▶ [Work request]
Answer with a number only, giving how many lines in the data below include "drawn".
******************************
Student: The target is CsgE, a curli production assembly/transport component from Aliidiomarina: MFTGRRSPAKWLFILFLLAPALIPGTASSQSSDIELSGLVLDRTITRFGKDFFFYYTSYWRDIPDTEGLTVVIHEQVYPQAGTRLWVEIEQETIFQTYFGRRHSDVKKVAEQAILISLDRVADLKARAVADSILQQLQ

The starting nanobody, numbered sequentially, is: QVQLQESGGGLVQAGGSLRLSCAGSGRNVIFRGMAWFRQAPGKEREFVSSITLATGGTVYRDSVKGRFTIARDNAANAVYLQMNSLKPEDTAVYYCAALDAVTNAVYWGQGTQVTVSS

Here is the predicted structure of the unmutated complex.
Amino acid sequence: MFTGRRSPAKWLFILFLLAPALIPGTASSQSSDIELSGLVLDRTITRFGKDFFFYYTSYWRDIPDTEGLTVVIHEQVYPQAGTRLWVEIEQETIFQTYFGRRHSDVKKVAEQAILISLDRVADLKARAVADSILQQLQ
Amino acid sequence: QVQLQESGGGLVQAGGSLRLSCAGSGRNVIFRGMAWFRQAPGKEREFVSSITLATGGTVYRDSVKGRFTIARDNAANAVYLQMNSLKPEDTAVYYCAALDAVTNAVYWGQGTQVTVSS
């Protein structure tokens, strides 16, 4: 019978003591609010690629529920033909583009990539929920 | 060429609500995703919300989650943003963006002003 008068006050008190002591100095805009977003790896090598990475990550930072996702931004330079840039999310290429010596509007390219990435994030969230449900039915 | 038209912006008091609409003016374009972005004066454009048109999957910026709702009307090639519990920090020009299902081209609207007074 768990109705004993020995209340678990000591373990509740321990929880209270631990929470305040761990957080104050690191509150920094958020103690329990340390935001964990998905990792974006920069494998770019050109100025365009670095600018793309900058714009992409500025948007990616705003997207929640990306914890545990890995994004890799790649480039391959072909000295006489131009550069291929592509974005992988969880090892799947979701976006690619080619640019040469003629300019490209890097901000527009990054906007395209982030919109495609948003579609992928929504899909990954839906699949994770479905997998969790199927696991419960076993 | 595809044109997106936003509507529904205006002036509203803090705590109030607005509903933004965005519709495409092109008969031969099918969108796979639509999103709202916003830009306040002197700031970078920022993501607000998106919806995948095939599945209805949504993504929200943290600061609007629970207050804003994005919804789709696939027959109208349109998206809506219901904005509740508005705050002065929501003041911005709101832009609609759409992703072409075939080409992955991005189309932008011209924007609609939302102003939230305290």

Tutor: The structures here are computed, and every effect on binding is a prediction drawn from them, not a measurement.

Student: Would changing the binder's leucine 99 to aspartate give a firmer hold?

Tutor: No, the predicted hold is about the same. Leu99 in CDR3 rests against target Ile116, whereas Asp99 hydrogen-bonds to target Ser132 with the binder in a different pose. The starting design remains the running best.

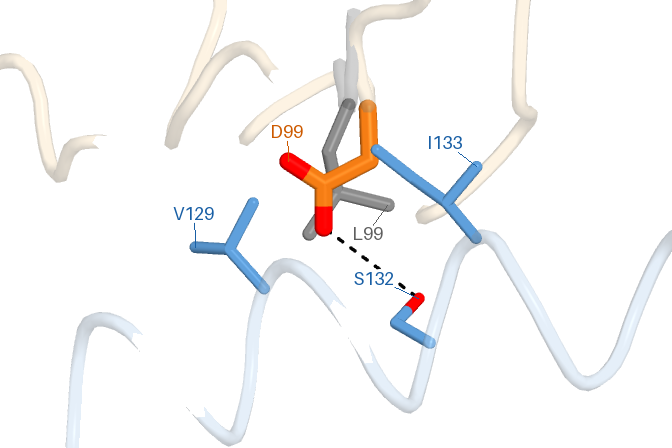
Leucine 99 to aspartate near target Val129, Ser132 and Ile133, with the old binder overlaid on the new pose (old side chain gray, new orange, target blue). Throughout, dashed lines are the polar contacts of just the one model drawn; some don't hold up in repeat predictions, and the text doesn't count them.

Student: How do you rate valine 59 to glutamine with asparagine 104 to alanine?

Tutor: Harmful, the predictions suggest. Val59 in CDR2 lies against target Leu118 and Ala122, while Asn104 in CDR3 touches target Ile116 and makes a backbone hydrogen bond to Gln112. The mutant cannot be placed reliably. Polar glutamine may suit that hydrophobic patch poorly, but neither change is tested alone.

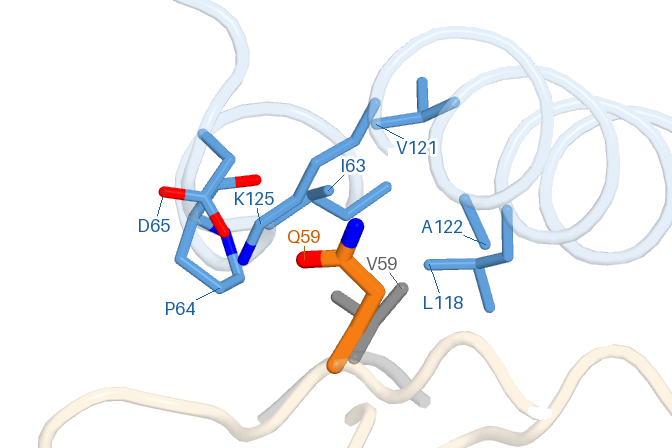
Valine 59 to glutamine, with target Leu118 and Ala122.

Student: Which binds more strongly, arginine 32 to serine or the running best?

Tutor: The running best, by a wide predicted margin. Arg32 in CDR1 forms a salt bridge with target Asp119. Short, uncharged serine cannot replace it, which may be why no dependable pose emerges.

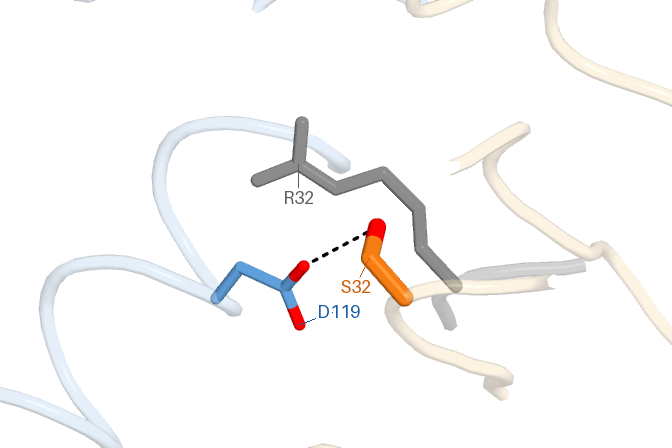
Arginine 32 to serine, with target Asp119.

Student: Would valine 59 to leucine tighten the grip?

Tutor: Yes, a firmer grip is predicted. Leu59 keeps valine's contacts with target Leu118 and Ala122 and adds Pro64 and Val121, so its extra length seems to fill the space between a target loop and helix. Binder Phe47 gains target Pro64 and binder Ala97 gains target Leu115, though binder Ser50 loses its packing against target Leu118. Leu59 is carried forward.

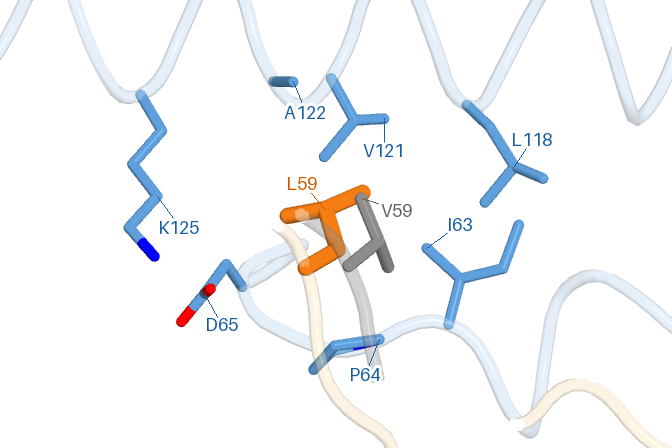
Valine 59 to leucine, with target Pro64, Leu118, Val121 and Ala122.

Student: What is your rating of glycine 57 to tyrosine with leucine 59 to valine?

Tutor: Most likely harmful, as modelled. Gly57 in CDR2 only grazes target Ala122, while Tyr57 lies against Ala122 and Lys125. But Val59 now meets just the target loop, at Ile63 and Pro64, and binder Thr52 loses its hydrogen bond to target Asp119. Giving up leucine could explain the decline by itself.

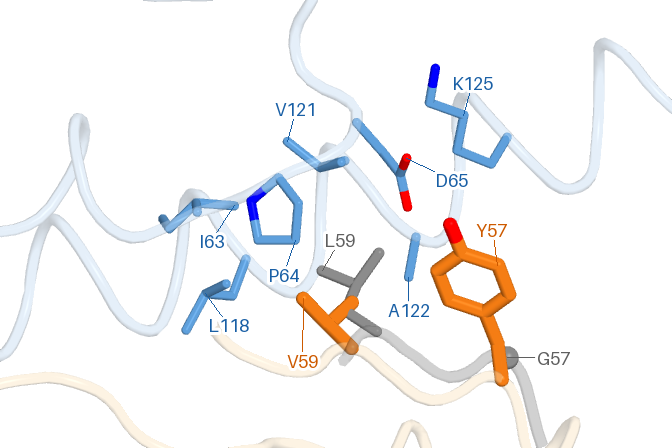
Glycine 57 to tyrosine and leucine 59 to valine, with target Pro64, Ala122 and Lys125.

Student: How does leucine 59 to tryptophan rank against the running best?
******************************
▶ [Your solution]
2